Bila disimak, mungkin bisa ketemukan banyak sekali karya-karya sekarang ini yang tidak sepenuhnya memenuhi yang dijabarkan dalam Poetics, tapi demikianlah jamaknya sebuah teori, yang akan terus direvisi dari waku ke waktu. Akan tetapi, dalam kesempatan pertama, penjabaran teori-teori ‘babon’ semacam ini menarik untuk disimak, karena demikianlah pondasi pengertian kita akan kenyataan (karya sastra) bisa kita tetapkan. Sebuah pondasi semata-mata tentu saja tidak memadai, tapi kita tetap memerlukannya sebagai dasar bukan?

Dalam hal fiksi mini kita, tentu saja kita bisa melampaui teori itu, atau teori manapun, dan memang seharusnyalah demikian, sebuah karya kreatif semestinya terbebas dari aturan. Tapi ketika kita ingin melampaui aturan, bukankah aturan itu sendiri harus kita kenali? Dan tentu saja, sekali lagi, ini juga bukan satu-satunya aturan.

Sekelumit tulisan tentang gagasan aristoteles mengenai struktur tiga babak ini sekali lagi bukan agar fiksimini yang kita tulis hanya memenuhi hal tersebut, tapi justru agar eksperimen-eksperimennya dapat melampaui kebakuan-kebakuan yang ada.
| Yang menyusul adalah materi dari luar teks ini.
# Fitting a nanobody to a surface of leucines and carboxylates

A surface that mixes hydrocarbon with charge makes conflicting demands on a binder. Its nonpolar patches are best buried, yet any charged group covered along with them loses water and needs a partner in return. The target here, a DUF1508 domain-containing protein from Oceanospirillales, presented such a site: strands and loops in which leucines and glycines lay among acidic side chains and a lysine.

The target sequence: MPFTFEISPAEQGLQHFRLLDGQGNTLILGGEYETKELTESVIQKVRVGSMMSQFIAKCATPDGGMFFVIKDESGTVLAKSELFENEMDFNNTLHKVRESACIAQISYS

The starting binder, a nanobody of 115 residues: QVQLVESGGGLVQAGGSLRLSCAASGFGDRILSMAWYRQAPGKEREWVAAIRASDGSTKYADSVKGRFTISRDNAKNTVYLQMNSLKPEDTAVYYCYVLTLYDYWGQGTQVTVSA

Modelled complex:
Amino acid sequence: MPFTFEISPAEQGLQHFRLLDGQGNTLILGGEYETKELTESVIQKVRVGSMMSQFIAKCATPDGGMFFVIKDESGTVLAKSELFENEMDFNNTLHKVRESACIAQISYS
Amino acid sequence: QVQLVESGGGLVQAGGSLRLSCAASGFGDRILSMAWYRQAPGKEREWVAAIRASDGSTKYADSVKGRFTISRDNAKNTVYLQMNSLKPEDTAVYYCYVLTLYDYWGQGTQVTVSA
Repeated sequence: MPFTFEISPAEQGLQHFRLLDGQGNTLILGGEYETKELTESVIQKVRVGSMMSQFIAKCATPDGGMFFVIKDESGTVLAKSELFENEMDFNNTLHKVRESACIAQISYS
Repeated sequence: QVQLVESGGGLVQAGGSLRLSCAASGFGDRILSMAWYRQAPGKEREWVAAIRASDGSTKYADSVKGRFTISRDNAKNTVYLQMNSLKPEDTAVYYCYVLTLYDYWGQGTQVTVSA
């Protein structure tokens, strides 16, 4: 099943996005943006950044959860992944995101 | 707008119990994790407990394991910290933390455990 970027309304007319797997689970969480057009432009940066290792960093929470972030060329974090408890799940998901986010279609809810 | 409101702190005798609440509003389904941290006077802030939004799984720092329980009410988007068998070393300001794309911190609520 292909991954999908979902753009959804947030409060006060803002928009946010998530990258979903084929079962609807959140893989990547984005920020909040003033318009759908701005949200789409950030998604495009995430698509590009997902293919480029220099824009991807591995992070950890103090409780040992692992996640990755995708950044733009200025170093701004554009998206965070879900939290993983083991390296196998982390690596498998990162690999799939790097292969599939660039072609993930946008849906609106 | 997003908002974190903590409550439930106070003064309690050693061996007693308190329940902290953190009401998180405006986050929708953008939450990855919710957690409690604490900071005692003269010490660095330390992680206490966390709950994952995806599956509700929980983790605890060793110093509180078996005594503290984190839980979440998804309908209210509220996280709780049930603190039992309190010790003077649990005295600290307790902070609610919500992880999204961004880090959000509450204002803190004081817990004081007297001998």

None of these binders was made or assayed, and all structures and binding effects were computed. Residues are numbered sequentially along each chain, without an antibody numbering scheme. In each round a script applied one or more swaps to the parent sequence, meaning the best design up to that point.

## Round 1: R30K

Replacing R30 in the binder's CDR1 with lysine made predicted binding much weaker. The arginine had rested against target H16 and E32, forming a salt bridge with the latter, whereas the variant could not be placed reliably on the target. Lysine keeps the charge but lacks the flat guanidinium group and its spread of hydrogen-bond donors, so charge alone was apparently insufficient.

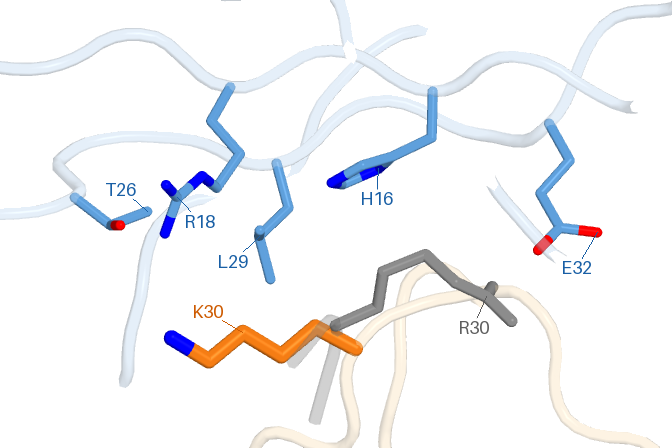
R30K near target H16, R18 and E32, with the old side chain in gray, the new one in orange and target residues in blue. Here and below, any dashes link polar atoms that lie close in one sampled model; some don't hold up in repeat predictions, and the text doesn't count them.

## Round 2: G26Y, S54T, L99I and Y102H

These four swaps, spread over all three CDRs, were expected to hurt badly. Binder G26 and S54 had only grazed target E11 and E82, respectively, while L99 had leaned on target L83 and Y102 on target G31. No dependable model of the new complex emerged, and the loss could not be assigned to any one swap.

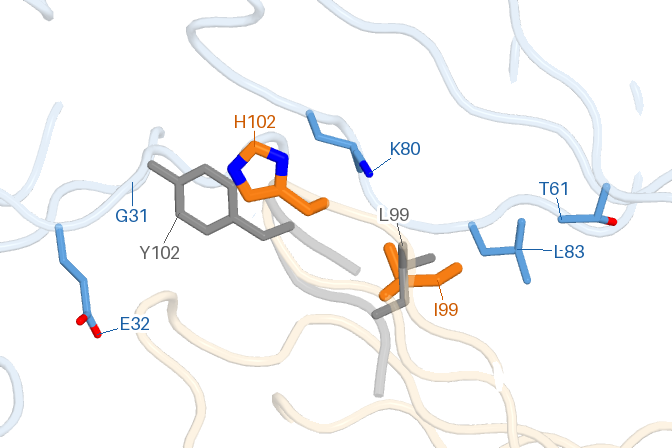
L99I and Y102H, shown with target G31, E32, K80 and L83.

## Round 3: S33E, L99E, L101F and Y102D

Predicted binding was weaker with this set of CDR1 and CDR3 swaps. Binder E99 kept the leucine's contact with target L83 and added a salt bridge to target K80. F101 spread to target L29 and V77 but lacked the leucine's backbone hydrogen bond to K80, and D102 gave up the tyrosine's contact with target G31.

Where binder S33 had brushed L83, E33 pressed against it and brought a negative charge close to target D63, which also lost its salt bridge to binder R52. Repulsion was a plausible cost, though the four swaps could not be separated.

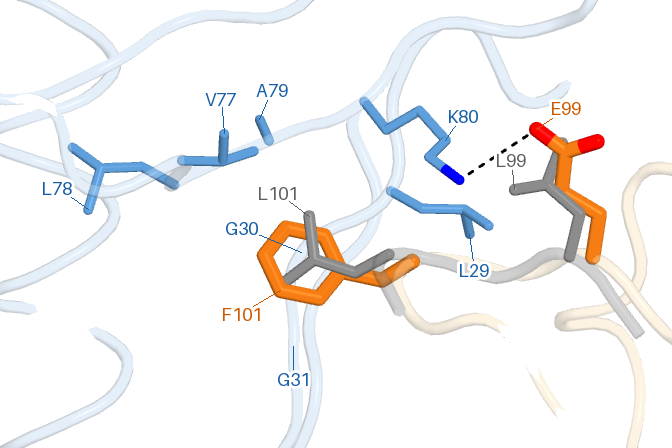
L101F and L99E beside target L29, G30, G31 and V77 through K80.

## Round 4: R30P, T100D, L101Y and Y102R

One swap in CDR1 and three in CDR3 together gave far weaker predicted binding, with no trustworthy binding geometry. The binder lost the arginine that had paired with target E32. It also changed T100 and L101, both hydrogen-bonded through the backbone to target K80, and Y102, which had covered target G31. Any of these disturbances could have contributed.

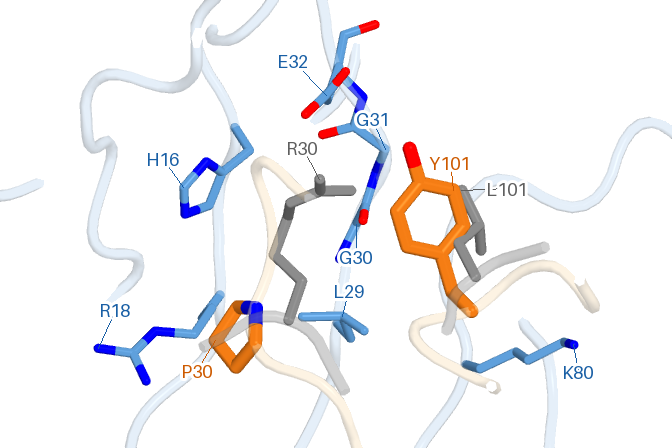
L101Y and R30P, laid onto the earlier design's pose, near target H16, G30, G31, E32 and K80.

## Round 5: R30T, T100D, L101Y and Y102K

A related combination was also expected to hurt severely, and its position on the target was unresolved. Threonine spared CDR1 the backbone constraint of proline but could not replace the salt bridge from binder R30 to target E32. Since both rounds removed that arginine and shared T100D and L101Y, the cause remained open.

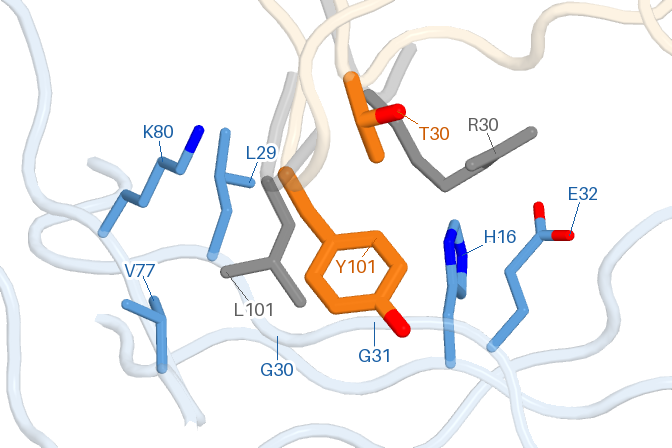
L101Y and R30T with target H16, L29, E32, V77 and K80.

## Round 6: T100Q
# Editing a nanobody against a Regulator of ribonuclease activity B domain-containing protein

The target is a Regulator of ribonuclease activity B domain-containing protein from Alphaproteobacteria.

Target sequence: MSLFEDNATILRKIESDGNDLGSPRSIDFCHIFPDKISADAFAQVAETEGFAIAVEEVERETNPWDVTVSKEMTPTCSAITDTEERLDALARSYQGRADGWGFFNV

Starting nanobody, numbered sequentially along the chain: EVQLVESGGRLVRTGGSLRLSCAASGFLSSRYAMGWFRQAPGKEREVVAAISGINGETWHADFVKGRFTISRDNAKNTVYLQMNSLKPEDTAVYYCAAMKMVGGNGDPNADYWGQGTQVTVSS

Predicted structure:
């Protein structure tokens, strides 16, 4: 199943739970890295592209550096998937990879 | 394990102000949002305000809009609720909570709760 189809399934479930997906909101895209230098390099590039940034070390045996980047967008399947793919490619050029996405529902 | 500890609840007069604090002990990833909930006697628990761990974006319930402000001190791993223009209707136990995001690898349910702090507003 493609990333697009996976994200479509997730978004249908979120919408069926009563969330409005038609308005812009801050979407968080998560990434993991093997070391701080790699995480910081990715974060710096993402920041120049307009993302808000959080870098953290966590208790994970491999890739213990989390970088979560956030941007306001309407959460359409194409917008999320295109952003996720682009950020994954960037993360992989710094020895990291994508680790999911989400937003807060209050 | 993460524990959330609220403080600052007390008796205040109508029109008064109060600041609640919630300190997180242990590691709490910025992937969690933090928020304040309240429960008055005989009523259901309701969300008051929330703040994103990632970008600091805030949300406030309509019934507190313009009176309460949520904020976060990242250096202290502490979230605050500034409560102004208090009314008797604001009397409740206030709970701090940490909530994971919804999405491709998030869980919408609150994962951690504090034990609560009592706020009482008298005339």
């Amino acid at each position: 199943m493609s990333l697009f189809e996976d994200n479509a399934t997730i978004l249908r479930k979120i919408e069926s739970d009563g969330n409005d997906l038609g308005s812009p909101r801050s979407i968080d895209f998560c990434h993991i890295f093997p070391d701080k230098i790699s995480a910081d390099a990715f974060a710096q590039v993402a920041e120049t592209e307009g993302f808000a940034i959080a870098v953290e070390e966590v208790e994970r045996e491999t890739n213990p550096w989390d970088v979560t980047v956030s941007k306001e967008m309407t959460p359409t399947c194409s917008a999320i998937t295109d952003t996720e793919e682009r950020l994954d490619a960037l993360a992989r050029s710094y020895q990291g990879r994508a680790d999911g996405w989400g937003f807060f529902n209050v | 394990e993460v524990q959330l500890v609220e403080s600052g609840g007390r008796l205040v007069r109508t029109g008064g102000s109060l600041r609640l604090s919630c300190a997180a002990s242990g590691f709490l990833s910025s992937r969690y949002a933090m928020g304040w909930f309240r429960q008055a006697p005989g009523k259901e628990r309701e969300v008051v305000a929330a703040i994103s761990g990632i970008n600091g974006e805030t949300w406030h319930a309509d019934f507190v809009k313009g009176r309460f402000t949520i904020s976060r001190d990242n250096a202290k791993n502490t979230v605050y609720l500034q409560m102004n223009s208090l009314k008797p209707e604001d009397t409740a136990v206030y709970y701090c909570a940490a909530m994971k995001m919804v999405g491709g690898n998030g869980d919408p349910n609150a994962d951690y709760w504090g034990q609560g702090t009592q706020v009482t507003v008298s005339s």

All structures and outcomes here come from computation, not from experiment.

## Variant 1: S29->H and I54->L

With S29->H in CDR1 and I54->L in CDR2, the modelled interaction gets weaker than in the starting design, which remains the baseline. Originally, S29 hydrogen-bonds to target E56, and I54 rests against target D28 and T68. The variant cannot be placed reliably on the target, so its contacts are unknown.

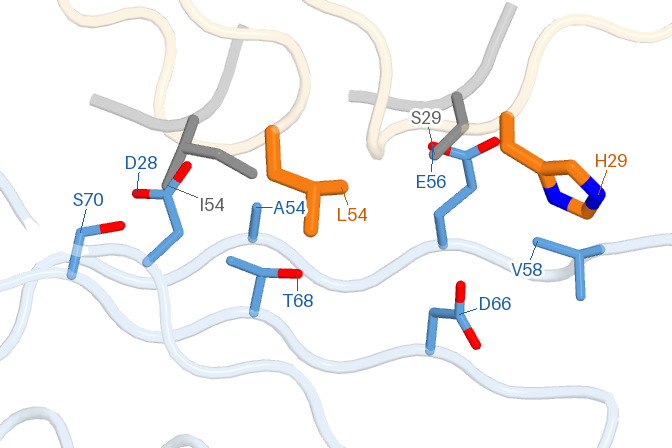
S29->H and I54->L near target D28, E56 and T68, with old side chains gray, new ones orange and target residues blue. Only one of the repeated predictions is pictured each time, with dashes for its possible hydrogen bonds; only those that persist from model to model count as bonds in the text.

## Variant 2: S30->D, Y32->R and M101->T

Demikian takdir yang mestinya ditempuh oleh sastra.

Terimakasih dan mohon maaf atas segala kekurangan. ***

(tulisan ini berawal dr status saya untuk menyemangati dan memberi masukan yang lebih praktis kepada teman-teman peserta # fiksi 140, namun kemudian berkembang menjadi sebuah note seperti ini).